In Harris v. Standard Accident and Ins. Co. (2d Cir. 1961), 297 Fed. 2d 627, certiorari denied, 369 U.S. 843, 82 Sup. Ct. 875, 7 L. Ed. 2d 847, the court held that the cause of action did not vest, because the insured was insolvent before rendition of the excess judgment, had paid no part of such judgment, and was discharged in bankruptcy from any future legal obligation to pay. The case has been strongly criticized in Note, 60 Mich. L. Rev. (1962), 517; and Note, 41 Tex. L. Rev. (1963), 595.

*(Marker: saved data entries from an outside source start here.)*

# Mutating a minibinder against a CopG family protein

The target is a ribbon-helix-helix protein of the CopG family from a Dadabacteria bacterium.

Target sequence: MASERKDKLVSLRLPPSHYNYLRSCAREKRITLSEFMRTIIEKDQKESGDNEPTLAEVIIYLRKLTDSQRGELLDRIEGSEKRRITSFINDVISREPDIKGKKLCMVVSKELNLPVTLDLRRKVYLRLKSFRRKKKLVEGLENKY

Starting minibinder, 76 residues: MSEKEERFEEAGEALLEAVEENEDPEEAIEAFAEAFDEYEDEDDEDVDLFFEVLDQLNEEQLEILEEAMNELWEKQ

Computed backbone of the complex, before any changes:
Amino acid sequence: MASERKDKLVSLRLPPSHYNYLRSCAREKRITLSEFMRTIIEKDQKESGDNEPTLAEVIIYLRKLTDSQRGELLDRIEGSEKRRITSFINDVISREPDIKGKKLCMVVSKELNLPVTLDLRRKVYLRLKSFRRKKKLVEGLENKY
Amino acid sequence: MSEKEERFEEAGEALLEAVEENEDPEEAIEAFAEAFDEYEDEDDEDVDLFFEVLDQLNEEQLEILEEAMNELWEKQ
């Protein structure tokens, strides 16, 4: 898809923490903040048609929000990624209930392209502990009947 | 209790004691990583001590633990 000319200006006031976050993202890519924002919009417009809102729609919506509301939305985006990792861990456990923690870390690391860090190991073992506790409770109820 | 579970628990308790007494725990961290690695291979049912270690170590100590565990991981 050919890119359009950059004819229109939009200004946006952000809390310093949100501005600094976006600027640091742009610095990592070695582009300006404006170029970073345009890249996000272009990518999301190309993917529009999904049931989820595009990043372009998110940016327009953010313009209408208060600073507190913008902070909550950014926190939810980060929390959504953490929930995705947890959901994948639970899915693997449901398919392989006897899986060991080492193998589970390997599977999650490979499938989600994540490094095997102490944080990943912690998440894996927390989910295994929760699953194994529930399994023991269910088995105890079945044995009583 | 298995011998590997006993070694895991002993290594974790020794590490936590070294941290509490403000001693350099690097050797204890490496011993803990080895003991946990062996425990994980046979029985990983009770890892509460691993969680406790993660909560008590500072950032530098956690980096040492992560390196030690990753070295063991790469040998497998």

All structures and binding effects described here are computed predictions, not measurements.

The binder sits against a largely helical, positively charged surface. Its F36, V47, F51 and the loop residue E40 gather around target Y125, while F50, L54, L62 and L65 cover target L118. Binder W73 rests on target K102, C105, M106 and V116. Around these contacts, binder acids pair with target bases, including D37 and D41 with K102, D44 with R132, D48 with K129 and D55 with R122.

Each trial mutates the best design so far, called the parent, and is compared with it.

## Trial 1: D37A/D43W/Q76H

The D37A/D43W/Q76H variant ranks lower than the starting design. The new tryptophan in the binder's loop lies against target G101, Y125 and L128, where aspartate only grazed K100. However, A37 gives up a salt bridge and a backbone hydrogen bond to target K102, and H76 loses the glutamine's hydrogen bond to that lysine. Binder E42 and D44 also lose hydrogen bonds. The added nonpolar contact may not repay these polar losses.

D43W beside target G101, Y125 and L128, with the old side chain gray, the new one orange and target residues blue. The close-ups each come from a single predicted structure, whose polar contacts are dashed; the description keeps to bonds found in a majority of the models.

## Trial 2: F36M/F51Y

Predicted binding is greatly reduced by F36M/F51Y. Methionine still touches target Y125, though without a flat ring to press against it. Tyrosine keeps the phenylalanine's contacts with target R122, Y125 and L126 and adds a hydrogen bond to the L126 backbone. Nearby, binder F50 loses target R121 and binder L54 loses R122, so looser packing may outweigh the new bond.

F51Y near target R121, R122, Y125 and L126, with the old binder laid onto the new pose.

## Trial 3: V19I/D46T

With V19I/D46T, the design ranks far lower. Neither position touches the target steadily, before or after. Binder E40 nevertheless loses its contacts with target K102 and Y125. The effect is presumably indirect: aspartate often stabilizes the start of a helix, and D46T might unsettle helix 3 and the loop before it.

In Jones v. Hicks (1960), 358 Mich. 474, 493, 100 N.W.2d 243, and Schueler v. Phoenix Assurance Co. of New York (D. C. Mich. 1963), 223 Fed. Supp. 643, 645, the cause of action was held not to vest in the trustee on the basis of ". . . the long recognized rule in this State that an action for damages for fraud may not be prosecuted by an assignee thereof."